The Nigerian central bank held a treasury auction on Wednesday to try to lure foreign investors, traders said, hours after it was announced that the president told the bank to ban access to dollars for food imports to curb demand.
Pressure has been building on the naira currency as oil prices drop and foreign investors book profits on local bonds in response to falling yields. Crude sales account for 90% of foreign exchange earnings and two-thirds of government revenues in Nigeria, Africa’s top oil producer.
Banking stocks fell 1.26% on Wednesday, to help drag the main share index to a more than two-year low as negative sentiment persisted on the stock market.

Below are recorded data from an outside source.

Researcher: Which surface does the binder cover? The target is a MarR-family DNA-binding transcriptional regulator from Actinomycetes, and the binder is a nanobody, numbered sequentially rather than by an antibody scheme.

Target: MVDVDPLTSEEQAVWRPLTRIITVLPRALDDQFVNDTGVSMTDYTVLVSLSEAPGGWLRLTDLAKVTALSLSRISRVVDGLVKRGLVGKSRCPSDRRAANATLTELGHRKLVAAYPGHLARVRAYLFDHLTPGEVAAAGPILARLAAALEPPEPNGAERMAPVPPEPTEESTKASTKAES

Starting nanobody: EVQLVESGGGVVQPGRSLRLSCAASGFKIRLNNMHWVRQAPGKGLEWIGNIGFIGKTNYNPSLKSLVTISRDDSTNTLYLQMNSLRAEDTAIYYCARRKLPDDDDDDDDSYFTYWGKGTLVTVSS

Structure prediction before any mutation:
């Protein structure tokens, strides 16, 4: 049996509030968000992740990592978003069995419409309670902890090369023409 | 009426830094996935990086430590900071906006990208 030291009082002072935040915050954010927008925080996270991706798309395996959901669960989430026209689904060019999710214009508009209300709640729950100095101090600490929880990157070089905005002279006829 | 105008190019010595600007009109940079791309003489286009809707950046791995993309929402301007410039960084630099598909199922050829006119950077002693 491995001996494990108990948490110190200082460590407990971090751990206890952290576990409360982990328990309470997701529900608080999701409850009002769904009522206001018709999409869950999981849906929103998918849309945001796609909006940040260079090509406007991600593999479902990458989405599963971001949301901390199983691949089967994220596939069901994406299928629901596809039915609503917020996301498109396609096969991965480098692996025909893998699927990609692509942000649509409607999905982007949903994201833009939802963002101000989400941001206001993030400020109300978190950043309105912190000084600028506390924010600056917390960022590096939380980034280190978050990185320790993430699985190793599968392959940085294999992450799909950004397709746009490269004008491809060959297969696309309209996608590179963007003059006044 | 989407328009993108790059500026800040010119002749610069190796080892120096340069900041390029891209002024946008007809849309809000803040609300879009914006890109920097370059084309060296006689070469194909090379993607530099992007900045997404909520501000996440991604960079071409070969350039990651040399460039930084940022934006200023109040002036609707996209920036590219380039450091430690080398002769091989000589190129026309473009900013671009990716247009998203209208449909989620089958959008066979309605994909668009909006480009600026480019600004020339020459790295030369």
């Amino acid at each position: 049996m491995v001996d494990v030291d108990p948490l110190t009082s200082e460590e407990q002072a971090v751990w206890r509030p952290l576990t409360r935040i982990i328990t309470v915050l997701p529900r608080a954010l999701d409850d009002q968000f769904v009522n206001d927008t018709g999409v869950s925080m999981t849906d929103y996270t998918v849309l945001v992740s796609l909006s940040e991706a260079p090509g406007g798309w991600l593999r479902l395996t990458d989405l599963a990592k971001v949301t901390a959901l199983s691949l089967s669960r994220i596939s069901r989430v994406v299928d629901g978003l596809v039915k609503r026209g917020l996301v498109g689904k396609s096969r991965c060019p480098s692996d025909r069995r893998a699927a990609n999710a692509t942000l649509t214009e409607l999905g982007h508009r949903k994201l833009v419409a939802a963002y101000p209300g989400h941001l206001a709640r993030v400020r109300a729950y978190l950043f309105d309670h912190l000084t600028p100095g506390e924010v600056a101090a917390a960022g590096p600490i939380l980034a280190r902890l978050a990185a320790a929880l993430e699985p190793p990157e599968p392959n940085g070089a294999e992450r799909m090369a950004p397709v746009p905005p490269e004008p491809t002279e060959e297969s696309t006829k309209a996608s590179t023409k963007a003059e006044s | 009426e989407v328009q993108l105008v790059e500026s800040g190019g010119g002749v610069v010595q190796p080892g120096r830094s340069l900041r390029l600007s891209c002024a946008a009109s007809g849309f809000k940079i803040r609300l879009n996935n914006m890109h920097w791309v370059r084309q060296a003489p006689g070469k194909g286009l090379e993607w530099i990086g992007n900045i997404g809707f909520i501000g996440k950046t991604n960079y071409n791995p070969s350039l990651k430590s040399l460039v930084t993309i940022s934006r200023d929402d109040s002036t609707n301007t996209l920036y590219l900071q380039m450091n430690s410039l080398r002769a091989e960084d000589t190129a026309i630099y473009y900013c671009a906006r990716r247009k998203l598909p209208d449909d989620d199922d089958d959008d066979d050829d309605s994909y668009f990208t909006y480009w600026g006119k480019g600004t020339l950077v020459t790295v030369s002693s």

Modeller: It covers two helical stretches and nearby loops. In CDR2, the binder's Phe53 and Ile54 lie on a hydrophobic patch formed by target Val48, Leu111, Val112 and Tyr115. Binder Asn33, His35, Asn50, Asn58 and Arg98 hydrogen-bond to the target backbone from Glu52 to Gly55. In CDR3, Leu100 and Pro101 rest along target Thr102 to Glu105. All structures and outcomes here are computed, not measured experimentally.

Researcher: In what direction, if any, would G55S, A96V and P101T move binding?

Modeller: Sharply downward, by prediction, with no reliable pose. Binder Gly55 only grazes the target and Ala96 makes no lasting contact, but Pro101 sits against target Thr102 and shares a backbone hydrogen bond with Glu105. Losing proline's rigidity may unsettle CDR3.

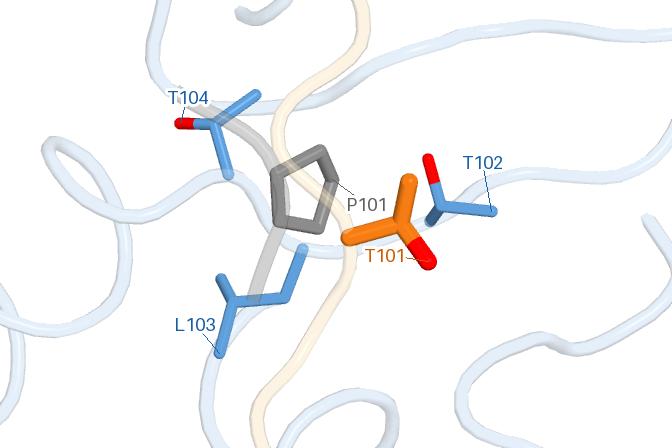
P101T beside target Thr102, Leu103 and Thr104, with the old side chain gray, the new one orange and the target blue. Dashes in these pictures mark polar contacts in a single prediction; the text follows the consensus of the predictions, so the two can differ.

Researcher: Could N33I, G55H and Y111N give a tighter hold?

Traders said the central bank asked them to increase their rates at a bills auction on Wednesday compared with rates that the bank paid at the last sale in July.
The move led to a spike in yields on the one-year treasury bill which rose to 12% on Wednesday from around 10% on Friday after the bank told dealers to bid higher rates at its auction, traders said.
Traders said the central bank wanted to offer bills at higher rates to attract foreign investors to boost liquidity on the currency market, which would help support the naira.
On Friday, the naira eased to 364 per dollar, from a quote of 363.50 as falling oil prices tightened liquidity on the currency market.
A dollar shortage was initially caused by a slowdown of foreign inflows after local debt market yields declined.
“As the naira came under increasing pressure ... stepping up demand management policies in the foreign exchange market furthermore suggests that the central bank faces increasing problems propping up the currency through open market operations,” said Malte Liewerscheidt, vice president of Teneo Intelligence.
Nigerian President Muhammadu Buhari on Tuesday told the central bank to stop providing funding for food imports, his spokesman said, in a further sign of pressure on the currency.
A spokesman for the central bank, which is an independent body, has not responded to text messages and phone calls seeking a comment on whether or not the request will be heeded.
Traders said the market was waiting for more information on how such a ban would be implemented, especially for importers with existing lines of credit.
“This adds to the level of uncertainty in the market. How the central bank would implement this remains unclear,” one trader said. “Some of the items may already be included in the earlier ban.”
The central bank in 2015 banned access to foreign exchange for 43 items in a bid to curb dollar demand, though it continued to sell dollars to offshore investors to boost confidence.
Nigeria, which has Africa’s biggest economy, operates a multiple exchange rate regime, which it has used to manage pressure on the currency.
The official rate of 306.90 is supported by the central bank but the traded rate of 364 is widely quoted by foreign investors and exporters.